С шутками и руганью забравшись в кузов, пилоты постучали по кабине и грузовик, почихав дымом, укатил по дороге к Харькову.
— Ну что, Паша, в Харьков поедешь высыпаться? Давай, отвезу. Слава Богу, вилку мне не погнули, так что доедем.
— А ты потом сюда обратно? Сам-то когда отдыхать будешь?
— А как же. Без меня они к нашему "Тюльпанчику" и подходить боятся. А за меня не думай, мне пары часов сна хватает.
— Тогда я тоже лучше здесь где-нибудь перекемарю, чтобы утром не метаться, и чтоб попутку не искать.
— Разве ж для вас летунов это отдых? А то, бери мотоцикл и ключ от моей хаты, да и езжай, поспи.
— Да ладно тебе, дядька.
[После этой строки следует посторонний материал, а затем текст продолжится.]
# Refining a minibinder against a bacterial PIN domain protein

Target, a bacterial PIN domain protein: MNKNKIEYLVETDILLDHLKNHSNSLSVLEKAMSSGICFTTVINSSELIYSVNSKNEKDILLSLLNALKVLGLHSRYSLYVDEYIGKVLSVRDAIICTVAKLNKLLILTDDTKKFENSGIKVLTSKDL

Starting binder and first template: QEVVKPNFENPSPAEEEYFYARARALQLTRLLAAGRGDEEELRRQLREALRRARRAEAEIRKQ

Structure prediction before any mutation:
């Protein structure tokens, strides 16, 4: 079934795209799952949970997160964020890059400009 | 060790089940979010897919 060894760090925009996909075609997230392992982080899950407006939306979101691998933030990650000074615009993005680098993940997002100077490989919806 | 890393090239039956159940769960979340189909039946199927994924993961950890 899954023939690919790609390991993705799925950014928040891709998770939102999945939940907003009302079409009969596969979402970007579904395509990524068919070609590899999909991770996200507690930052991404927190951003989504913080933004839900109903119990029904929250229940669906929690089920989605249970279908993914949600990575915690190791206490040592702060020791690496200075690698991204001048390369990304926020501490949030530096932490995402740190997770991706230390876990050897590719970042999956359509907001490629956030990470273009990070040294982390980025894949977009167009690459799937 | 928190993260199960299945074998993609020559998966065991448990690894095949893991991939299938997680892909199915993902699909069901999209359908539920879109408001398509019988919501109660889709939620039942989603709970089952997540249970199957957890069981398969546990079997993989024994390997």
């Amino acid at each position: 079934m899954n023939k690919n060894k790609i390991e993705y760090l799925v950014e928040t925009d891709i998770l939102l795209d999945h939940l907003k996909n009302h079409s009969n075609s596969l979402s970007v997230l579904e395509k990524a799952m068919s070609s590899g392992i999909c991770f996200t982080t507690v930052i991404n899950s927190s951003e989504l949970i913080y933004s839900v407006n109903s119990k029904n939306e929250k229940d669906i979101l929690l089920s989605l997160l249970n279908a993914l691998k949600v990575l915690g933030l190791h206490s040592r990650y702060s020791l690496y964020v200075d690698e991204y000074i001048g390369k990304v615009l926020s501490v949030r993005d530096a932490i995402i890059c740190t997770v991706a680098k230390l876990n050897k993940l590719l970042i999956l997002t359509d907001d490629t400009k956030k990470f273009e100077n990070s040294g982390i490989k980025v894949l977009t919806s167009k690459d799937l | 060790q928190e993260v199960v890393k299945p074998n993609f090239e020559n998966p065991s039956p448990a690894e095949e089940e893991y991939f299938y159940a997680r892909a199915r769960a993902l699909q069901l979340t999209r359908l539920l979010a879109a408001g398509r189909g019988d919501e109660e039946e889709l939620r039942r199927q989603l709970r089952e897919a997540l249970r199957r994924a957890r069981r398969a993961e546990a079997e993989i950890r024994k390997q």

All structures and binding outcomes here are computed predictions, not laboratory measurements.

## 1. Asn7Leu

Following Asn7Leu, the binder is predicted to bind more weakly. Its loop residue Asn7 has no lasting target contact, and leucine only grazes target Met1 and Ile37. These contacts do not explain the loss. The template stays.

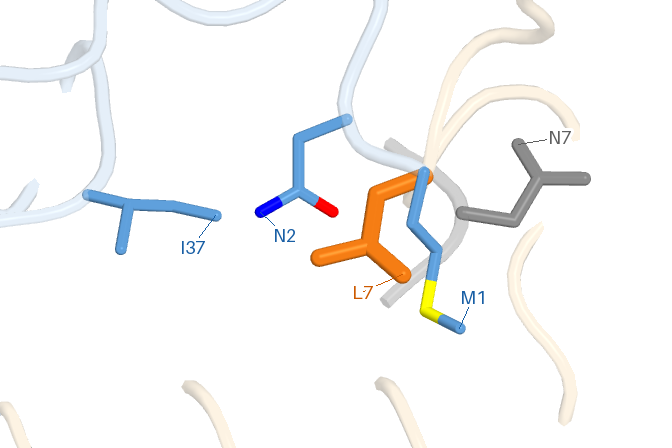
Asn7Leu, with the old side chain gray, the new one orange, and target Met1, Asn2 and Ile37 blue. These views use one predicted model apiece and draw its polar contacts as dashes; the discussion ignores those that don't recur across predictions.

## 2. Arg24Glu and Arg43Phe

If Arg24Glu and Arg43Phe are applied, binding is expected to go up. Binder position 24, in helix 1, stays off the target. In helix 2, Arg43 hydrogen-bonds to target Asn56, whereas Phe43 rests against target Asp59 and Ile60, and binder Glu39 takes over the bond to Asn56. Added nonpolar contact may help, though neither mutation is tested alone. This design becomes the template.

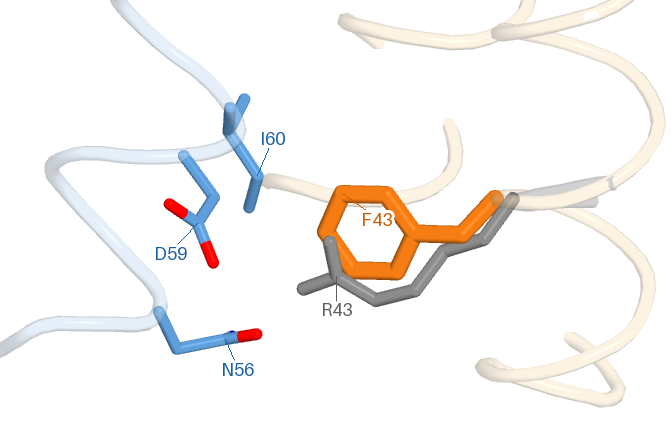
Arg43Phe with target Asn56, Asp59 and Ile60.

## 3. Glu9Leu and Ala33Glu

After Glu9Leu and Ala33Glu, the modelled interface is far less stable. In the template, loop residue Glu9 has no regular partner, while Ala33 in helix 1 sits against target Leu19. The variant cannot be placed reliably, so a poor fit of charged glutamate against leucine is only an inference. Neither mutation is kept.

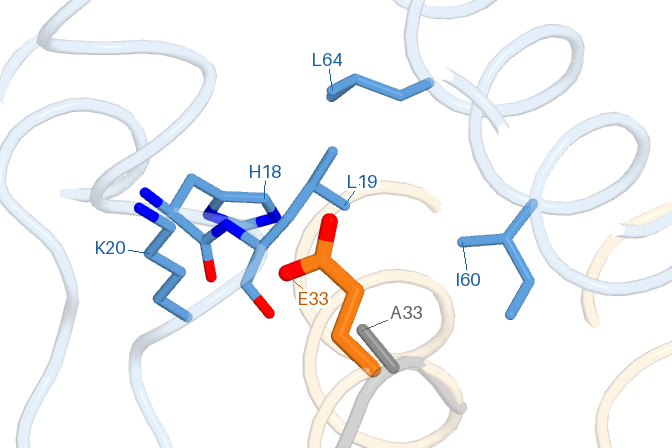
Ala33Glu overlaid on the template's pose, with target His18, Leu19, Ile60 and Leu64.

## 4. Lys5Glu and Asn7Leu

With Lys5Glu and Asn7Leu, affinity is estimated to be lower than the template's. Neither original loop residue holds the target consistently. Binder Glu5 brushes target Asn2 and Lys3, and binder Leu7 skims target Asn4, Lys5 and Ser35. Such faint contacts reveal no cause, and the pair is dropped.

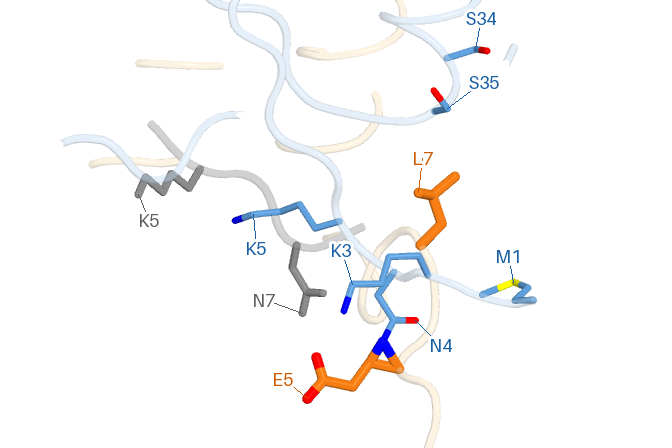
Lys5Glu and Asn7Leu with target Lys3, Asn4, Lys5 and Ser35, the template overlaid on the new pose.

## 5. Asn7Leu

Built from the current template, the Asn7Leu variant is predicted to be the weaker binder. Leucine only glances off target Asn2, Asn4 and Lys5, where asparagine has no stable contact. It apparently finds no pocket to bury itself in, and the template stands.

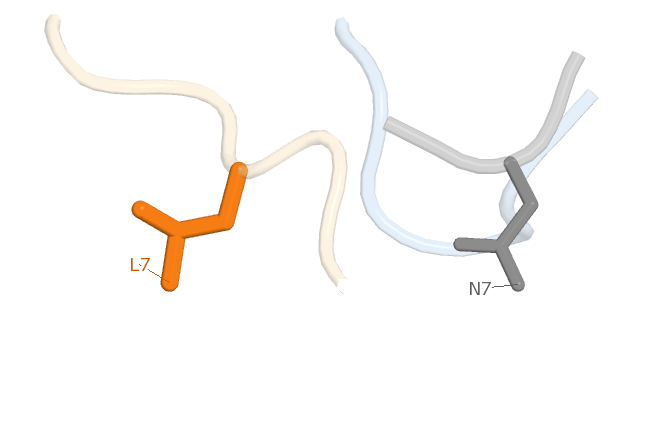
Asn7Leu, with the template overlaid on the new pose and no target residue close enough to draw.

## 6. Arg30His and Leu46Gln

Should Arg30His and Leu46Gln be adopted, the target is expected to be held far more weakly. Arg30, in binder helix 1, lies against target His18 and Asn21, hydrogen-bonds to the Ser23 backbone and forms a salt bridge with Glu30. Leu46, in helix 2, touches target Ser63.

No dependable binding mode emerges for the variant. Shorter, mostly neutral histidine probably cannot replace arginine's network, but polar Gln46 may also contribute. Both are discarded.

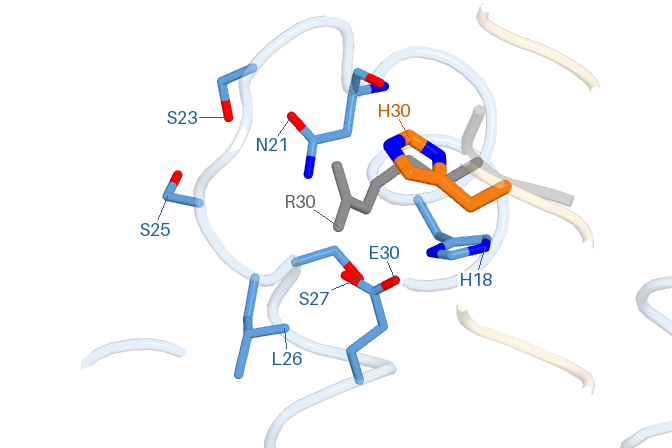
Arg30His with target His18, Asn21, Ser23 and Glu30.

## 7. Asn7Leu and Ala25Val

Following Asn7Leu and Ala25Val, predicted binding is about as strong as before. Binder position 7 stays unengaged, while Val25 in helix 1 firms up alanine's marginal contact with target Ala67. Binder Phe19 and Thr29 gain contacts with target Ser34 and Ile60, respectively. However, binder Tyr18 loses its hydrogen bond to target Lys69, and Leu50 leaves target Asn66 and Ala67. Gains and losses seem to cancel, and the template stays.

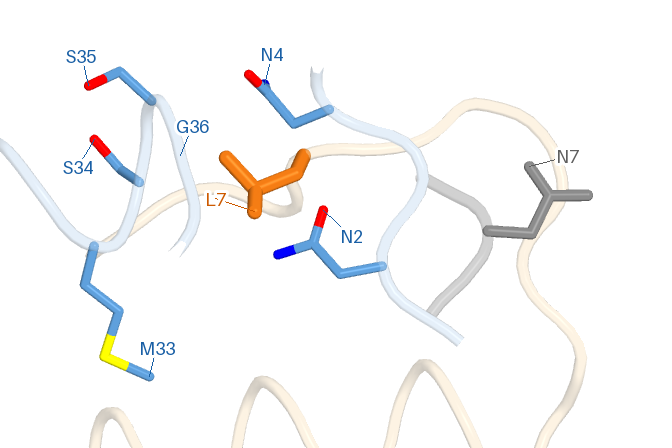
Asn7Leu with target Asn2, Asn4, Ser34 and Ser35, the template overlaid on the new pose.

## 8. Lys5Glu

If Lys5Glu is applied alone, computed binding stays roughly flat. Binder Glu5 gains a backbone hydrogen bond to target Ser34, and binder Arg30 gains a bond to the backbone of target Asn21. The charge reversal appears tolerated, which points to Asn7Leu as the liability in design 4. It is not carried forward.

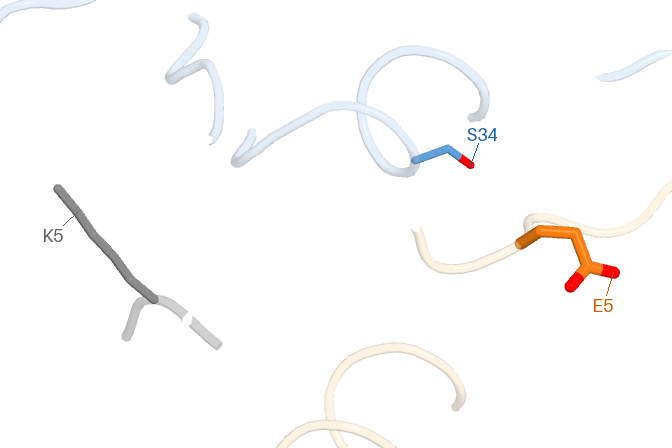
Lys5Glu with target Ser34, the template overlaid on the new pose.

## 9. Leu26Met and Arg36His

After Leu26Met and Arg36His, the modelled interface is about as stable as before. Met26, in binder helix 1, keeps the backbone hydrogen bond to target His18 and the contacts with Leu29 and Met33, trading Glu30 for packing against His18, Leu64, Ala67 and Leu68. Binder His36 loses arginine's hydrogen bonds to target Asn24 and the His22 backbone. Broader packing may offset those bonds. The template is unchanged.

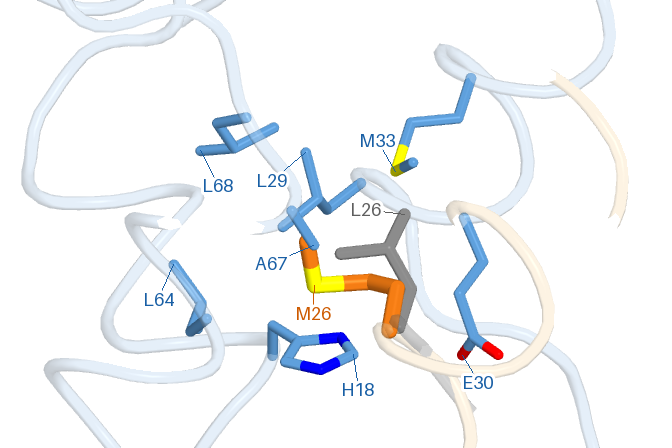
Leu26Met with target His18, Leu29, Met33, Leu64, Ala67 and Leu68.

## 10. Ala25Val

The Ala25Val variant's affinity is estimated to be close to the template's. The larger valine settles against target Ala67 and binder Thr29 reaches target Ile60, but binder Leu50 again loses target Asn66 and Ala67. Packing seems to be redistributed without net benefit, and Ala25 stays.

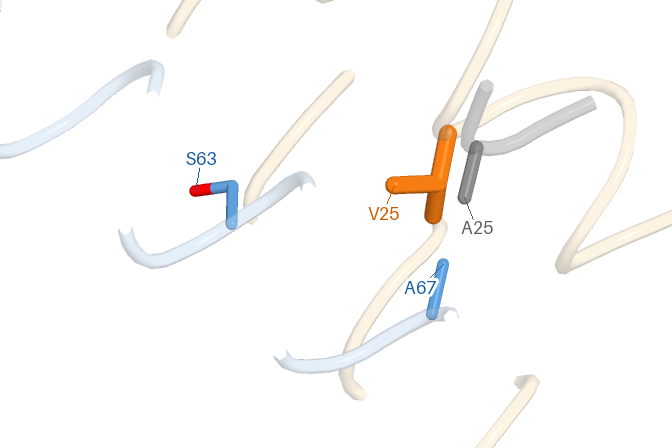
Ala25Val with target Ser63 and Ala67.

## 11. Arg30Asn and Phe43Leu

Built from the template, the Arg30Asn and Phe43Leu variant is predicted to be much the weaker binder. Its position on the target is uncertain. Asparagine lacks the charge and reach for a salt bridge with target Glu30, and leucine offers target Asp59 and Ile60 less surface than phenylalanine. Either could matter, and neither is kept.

Вон Глеб обратно идет, придумает нам какое-нибудь пристанище.
— Тебя упертого, хрен переспоришь…
К десяти часам вечера, проболтавшись между еще частично строящихся объектов институтской базы, и в такт своим мыслям почиркав карандашом на обрывках бумаги, Павла наконец обрела покой в бытовке местного пролетариата. Коснувшись головой лежащей на деревянных нарах жесткой подушки, путешественница во времени впервые за весь период своего путешествия тут же уснула богатырским сном ее нового тела.
Под утро пришел странный сон. Она чувствовала себя сидящей в кабине истребителя-биплана. Тело было закутано в толстый меховой комбинезон. Очки на глазах слегка ограничивали обзор. Взгляд вверх не обнаруживал закрывающего обзор центроплана, но сами верхние крылья были на своем месте и стыковались с фюзеляжем изящно изогнутым зализом.